● **WHAT IS NEEDED**: Look for the word "sequence" in the data below, and copy every line that holds it.

● **PROVIDED RECORDS**:
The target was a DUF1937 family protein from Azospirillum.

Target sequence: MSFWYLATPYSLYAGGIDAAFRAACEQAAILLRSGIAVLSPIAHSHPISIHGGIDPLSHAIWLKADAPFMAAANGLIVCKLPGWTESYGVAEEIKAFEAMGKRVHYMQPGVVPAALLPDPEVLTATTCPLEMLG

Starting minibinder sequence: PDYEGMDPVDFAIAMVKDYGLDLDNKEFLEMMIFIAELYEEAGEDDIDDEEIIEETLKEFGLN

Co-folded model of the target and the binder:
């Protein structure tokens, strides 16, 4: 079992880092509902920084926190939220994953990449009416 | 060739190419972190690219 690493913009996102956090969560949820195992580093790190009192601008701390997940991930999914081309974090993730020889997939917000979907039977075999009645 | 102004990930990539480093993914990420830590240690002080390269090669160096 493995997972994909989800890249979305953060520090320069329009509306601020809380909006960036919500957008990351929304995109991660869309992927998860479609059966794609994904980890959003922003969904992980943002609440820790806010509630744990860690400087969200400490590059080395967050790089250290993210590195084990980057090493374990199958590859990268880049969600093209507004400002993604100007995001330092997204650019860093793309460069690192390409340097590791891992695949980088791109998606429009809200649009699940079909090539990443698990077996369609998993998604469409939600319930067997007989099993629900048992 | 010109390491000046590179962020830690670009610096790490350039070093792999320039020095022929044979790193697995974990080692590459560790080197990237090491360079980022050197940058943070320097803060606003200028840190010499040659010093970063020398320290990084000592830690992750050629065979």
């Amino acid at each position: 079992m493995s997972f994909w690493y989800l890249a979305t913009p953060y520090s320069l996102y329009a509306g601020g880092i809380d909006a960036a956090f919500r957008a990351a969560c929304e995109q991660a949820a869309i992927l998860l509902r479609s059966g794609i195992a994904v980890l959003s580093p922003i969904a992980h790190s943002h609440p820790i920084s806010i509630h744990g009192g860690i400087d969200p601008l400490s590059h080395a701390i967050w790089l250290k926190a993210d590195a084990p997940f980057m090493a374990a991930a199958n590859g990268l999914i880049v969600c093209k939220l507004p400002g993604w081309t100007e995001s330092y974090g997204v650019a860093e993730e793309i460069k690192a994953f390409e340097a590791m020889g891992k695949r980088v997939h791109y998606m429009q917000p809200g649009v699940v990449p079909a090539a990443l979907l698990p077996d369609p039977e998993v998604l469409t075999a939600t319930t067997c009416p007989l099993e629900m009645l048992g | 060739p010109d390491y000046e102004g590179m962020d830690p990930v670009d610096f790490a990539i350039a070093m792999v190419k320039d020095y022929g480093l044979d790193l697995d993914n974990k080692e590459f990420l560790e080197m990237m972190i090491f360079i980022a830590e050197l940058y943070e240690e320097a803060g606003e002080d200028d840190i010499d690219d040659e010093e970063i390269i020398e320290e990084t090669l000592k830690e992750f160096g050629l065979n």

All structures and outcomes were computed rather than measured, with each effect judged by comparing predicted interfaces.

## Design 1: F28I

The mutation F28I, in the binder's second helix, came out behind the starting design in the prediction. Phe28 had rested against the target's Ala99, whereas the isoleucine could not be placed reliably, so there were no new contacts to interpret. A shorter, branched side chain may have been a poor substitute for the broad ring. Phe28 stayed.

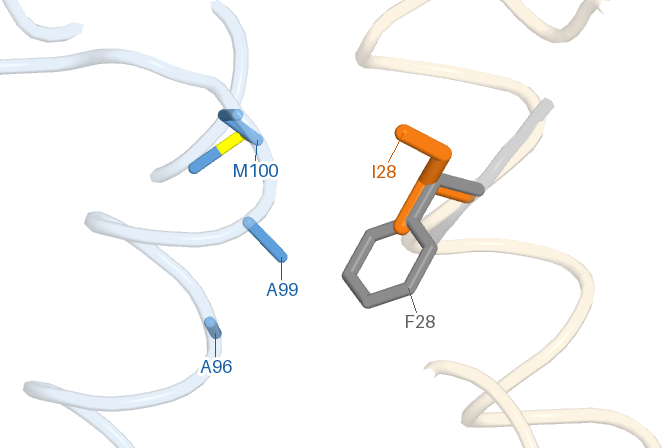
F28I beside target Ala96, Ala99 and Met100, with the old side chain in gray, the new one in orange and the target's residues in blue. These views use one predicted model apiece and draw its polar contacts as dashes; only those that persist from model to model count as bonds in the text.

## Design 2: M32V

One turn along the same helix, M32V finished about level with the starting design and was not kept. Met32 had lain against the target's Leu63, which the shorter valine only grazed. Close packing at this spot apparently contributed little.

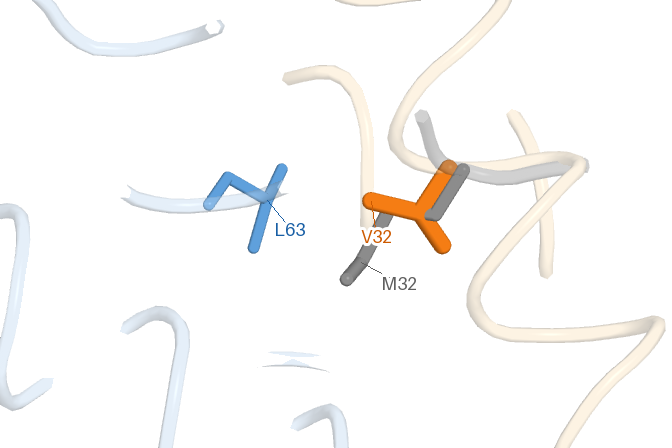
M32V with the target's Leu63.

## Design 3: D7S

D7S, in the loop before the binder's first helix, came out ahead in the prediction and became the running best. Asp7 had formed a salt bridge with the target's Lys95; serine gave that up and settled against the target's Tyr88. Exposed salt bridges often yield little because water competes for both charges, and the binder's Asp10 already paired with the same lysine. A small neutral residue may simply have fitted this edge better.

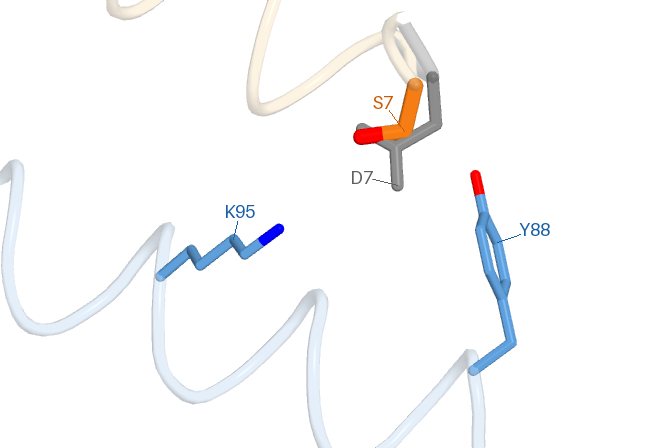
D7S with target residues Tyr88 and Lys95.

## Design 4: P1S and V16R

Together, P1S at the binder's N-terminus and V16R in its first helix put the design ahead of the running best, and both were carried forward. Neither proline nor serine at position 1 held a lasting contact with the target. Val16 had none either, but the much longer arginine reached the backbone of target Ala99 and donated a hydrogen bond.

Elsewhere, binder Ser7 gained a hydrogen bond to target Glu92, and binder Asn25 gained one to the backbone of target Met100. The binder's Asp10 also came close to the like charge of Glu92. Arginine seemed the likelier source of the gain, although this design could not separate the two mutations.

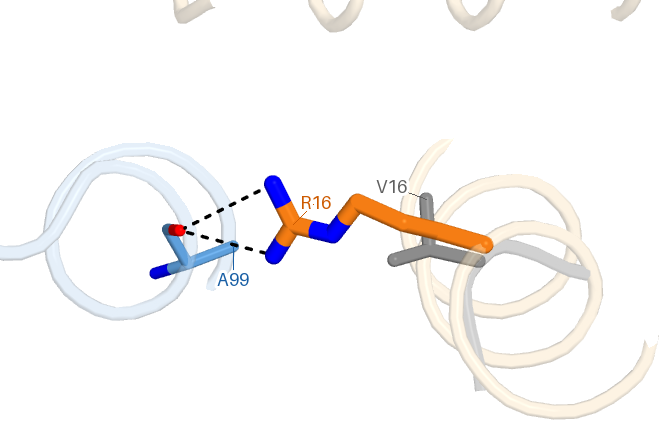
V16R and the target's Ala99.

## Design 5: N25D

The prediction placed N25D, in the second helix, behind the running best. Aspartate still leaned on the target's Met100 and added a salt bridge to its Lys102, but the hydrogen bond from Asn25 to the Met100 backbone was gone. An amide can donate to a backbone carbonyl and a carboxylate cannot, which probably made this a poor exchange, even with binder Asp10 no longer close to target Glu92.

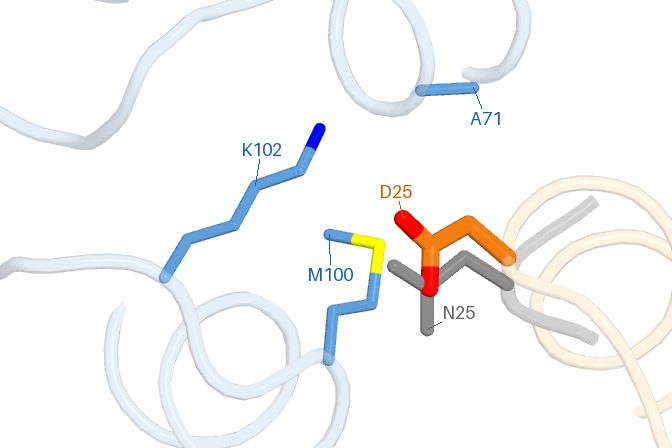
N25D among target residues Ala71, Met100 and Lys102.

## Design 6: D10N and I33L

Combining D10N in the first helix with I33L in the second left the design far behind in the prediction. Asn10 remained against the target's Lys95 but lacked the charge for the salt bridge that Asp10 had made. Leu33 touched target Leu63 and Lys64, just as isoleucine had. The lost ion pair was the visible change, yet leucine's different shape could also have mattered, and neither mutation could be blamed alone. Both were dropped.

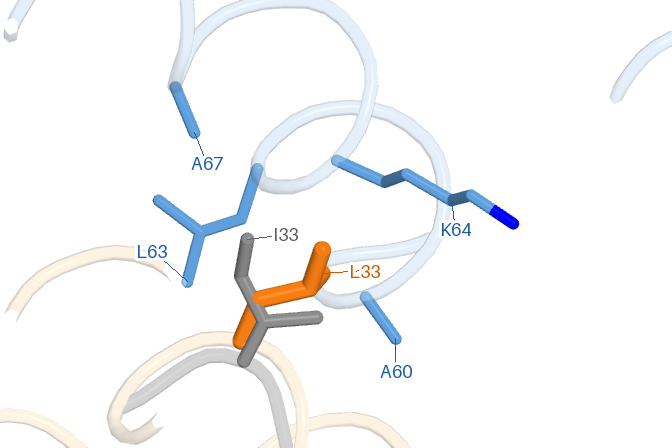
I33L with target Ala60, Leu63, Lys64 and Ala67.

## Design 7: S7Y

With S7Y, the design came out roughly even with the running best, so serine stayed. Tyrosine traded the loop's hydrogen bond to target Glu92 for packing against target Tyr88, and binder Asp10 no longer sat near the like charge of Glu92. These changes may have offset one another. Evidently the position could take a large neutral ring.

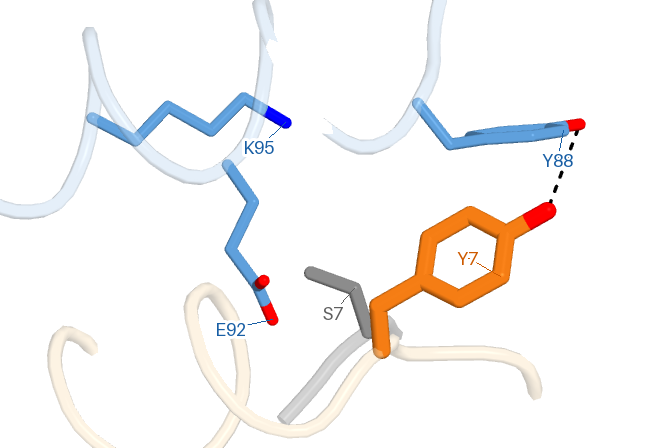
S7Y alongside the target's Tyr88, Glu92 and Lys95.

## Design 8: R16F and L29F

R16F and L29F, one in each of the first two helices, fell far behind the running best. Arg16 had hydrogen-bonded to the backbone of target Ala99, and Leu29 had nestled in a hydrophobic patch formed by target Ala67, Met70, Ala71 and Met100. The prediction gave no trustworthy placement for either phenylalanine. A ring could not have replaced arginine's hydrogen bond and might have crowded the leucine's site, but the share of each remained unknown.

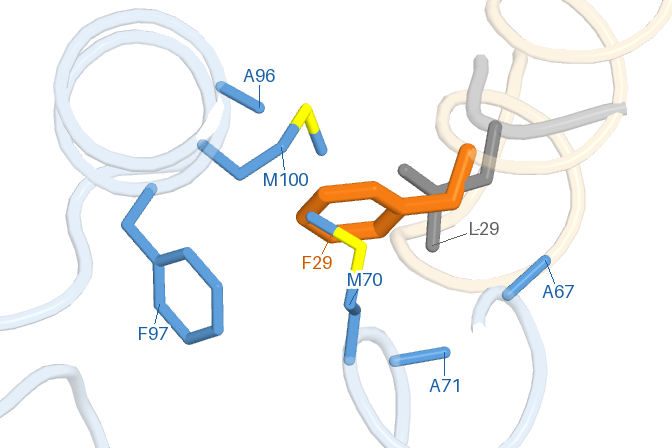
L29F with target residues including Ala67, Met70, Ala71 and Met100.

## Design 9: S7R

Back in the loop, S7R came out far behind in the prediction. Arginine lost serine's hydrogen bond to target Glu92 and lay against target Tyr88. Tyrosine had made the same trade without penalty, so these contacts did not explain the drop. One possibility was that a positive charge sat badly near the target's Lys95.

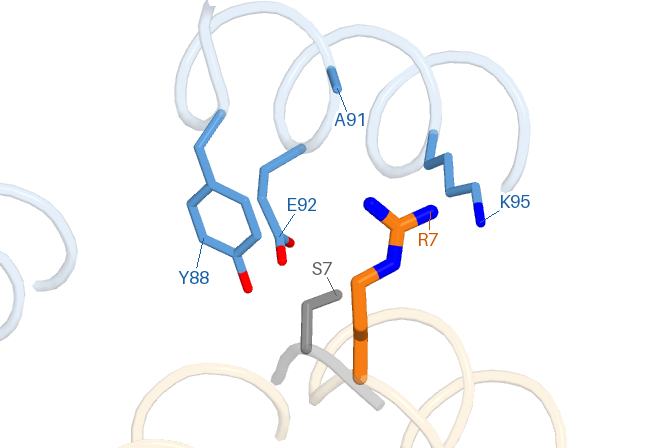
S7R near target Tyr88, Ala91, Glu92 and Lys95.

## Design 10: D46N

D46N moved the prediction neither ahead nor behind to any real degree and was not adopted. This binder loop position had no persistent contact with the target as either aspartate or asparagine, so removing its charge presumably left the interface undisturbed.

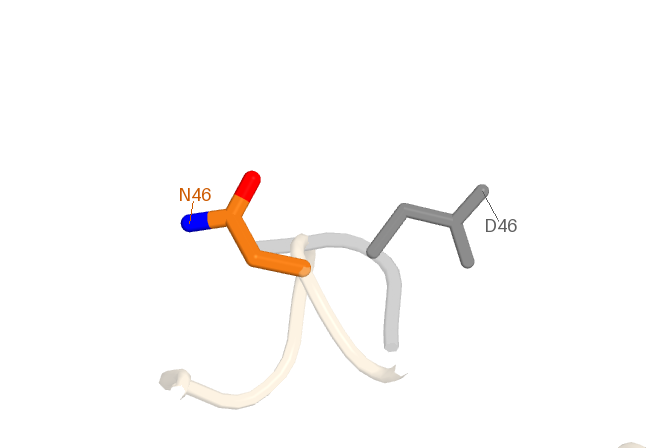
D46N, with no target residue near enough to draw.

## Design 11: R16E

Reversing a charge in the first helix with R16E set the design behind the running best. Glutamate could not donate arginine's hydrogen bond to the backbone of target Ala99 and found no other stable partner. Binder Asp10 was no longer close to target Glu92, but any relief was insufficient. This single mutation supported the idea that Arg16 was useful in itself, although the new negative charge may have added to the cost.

● **FINISHED EXERCISE**:
Target sequence: MSFWYLATPYSLYAGGIDAAFRAACEQAAILLRSGIAVLSPIAHSHPISIHGGIDPLSHAIWLKADAPFMAAANGLIVCKLPGWTESYGVAEEIKAFEAMGKRVHYMQPGVVPAALLPDPEVLTATTCPLEMLG
Starting minibinder sequence: PDYEGMDPVDFAIAMVKDYGLDLDNKEFLEMMIFIAELYEEAGEDDIDDEEIIEETLKEFGLN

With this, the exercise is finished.